TASK DIRECTIONS: For the entries below, copy exactly the line that contains "The L4V variant" through the line that contains "## 13. Y16R", both ends included, and exclude all pictures.
*** Opening DATASET ***
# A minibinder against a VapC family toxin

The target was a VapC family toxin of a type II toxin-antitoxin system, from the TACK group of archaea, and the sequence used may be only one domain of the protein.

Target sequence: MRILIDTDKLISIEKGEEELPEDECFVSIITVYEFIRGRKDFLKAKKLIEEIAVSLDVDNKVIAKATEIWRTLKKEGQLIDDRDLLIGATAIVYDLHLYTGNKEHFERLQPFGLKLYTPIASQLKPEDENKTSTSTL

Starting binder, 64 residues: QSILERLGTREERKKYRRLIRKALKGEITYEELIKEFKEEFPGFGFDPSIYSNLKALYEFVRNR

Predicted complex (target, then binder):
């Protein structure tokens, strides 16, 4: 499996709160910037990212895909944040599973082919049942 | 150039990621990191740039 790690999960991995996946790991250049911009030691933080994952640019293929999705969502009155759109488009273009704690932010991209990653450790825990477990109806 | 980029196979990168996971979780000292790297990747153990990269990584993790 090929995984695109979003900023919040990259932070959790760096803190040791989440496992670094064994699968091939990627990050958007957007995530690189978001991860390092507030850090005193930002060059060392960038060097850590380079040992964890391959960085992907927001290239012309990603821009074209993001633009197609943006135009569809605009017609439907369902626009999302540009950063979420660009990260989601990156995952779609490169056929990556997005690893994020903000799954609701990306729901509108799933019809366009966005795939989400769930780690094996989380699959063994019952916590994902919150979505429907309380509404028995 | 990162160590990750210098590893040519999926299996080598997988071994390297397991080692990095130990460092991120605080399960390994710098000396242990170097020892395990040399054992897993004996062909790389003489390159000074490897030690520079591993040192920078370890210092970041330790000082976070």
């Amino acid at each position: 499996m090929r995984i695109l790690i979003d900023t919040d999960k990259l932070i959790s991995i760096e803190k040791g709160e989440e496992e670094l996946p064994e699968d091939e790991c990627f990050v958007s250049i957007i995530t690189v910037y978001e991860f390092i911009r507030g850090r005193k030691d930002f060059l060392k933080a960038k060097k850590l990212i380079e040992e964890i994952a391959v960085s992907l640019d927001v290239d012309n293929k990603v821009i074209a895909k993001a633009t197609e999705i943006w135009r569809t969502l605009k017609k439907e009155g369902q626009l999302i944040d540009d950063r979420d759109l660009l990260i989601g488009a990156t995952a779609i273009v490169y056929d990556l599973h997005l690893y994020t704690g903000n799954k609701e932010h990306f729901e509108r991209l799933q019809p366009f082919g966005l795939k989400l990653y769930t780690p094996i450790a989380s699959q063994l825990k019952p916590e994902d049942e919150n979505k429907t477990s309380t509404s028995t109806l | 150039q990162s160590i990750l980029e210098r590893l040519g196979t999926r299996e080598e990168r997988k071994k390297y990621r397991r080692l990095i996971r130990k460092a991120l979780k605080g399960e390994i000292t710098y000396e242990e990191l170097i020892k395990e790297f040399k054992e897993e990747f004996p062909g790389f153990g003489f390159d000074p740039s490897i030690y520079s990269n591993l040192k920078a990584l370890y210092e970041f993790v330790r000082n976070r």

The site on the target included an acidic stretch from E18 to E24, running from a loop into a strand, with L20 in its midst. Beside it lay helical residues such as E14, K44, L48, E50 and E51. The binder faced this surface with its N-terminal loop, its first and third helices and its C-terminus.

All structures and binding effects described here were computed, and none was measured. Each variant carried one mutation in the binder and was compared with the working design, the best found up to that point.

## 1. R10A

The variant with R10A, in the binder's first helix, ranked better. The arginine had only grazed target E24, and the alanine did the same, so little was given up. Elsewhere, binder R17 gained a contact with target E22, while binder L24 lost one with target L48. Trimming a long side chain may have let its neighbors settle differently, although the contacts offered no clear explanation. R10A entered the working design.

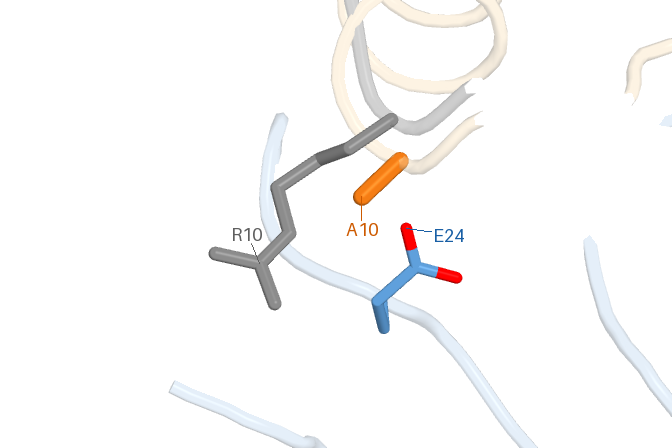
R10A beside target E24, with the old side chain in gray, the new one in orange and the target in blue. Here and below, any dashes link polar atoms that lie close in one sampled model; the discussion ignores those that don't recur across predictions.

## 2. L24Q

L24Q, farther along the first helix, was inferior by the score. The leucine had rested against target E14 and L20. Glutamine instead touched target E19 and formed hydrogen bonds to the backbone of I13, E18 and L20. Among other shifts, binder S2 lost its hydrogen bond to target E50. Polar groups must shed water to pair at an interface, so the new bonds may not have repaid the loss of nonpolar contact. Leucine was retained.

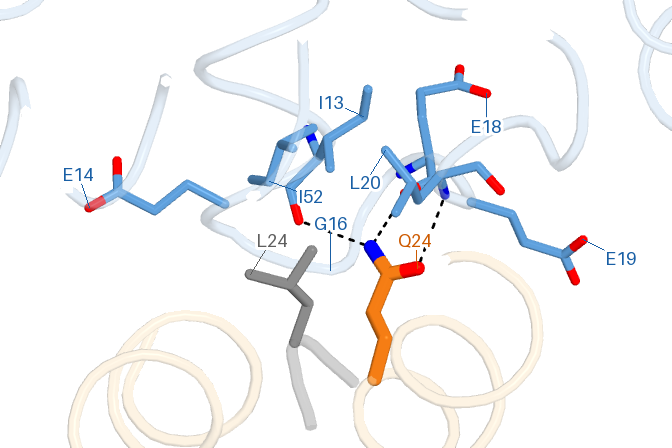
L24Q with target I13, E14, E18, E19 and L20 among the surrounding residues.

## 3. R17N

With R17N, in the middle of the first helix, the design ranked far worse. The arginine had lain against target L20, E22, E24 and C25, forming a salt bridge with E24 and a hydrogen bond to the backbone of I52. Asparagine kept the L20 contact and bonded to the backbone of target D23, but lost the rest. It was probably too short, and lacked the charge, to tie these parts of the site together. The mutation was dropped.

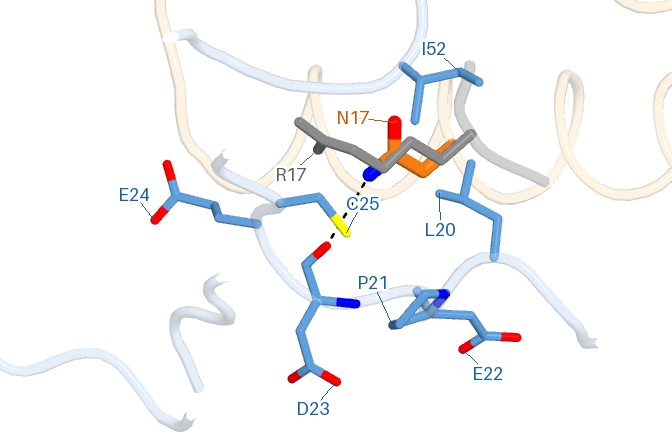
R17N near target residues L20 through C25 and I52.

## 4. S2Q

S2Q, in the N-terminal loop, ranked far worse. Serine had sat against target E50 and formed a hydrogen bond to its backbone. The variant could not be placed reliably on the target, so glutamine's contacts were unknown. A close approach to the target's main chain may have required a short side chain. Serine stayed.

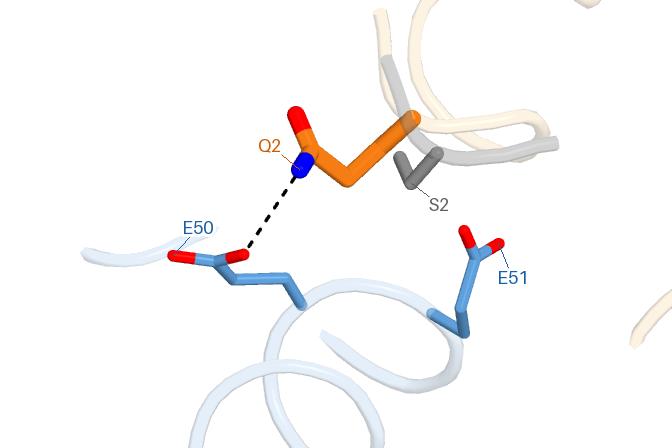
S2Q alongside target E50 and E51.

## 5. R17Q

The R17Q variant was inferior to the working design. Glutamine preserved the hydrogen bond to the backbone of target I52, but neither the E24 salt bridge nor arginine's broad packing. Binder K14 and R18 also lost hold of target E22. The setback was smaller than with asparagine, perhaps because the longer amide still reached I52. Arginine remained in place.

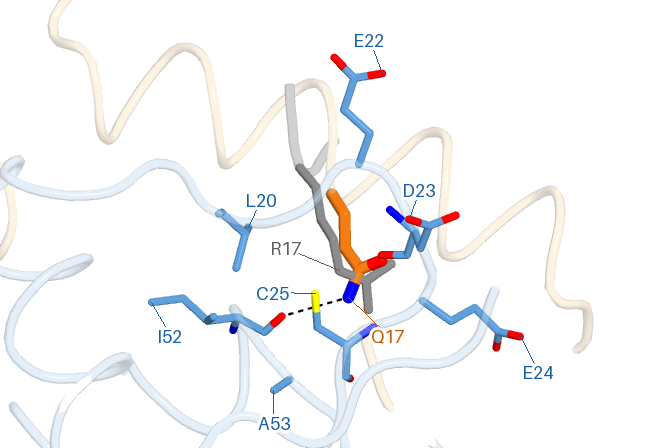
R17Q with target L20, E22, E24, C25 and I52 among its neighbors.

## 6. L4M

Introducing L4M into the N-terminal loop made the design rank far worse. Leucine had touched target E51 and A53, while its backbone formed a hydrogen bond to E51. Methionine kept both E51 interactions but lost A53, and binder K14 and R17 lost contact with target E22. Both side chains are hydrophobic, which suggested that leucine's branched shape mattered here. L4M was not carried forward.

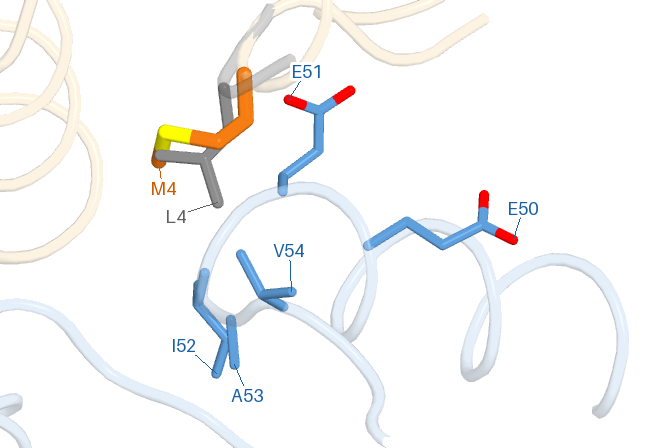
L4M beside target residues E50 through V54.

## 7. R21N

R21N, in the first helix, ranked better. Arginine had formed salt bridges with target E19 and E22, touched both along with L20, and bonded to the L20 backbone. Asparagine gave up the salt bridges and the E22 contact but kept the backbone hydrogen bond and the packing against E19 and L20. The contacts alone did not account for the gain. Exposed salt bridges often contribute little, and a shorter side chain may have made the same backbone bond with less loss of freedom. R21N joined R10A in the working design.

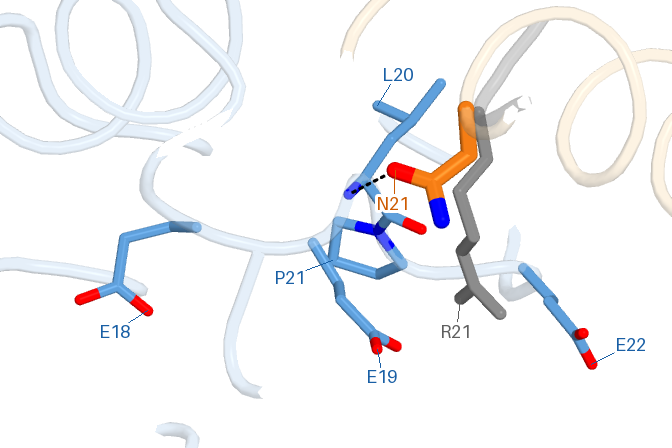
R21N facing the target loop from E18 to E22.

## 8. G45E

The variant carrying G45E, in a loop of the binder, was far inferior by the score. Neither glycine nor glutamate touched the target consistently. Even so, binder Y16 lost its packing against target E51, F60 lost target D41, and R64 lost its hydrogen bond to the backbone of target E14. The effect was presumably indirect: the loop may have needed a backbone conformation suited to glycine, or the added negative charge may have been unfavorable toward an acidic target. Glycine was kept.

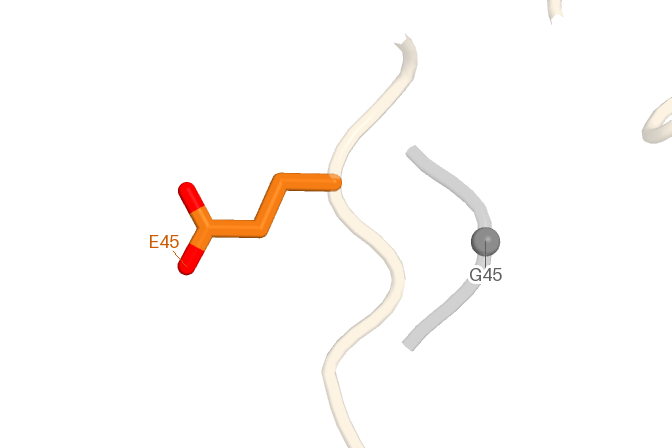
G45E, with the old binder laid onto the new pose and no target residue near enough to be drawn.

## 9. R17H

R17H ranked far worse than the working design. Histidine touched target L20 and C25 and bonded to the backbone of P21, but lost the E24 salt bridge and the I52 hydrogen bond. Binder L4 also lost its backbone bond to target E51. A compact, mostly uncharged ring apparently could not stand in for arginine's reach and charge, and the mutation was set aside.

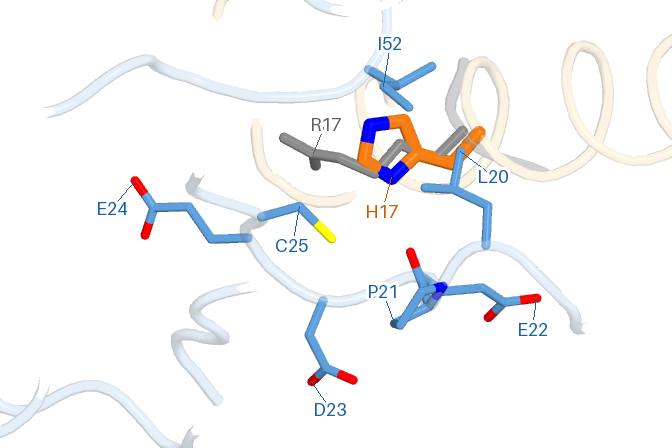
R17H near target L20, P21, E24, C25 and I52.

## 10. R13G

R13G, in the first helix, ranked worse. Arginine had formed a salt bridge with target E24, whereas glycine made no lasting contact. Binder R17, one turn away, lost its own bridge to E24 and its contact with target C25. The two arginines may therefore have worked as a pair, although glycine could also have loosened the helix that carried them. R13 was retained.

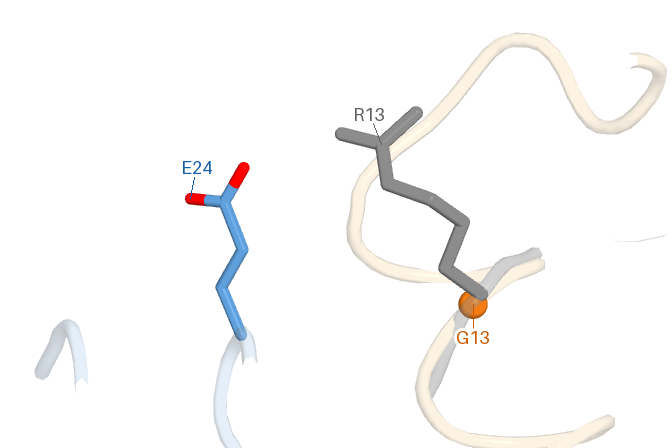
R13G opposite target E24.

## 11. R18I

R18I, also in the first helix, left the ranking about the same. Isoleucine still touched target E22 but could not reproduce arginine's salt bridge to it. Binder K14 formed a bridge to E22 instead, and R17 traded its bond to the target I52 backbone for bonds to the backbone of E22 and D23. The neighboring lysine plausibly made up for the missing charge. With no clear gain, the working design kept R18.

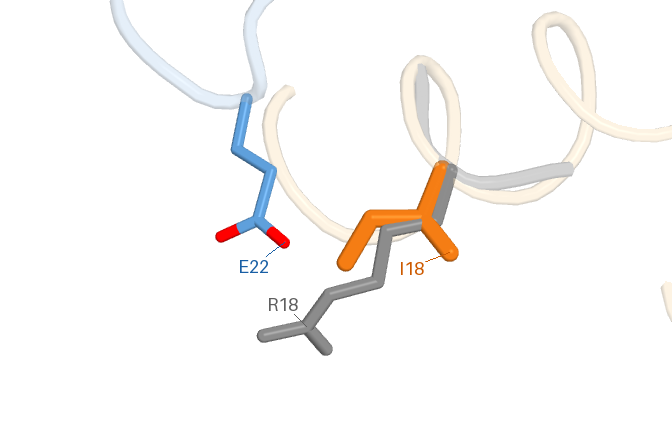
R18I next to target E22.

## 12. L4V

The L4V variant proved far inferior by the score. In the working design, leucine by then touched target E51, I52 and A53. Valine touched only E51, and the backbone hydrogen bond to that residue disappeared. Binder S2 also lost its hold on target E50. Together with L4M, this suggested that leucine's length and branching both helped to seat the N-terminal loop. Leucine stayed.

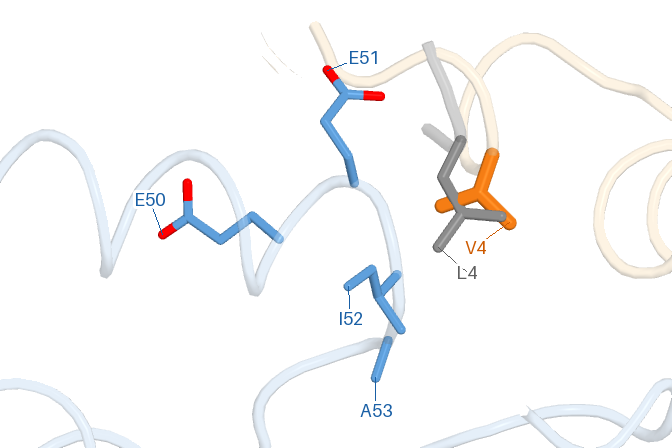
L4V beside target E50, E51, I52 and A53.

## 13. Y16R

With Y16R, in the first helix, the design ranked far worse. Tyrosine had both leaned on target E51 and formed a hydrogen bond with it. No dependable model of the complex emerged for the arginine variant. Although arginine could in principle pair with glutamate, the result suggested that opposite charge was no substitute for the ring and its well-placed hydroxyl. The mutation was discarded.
*** Closing DATASET ***
ANSWER TO THE EXERCISE:
The L4V variant proved far inferior by the score. In the working design, leucine by then touched target E51, I52 and A53. Valine touched only E51, and the backbone hydrogen bond to that residue disappeared. Binder S2 also lost its hold on target E50. Together with L4M, this suggested that leucine's length and branching both helped to seat the N-terminal loop. Leucine stayed.

L4V beside target E50, E51, I52 and A53.

## 13. Y16R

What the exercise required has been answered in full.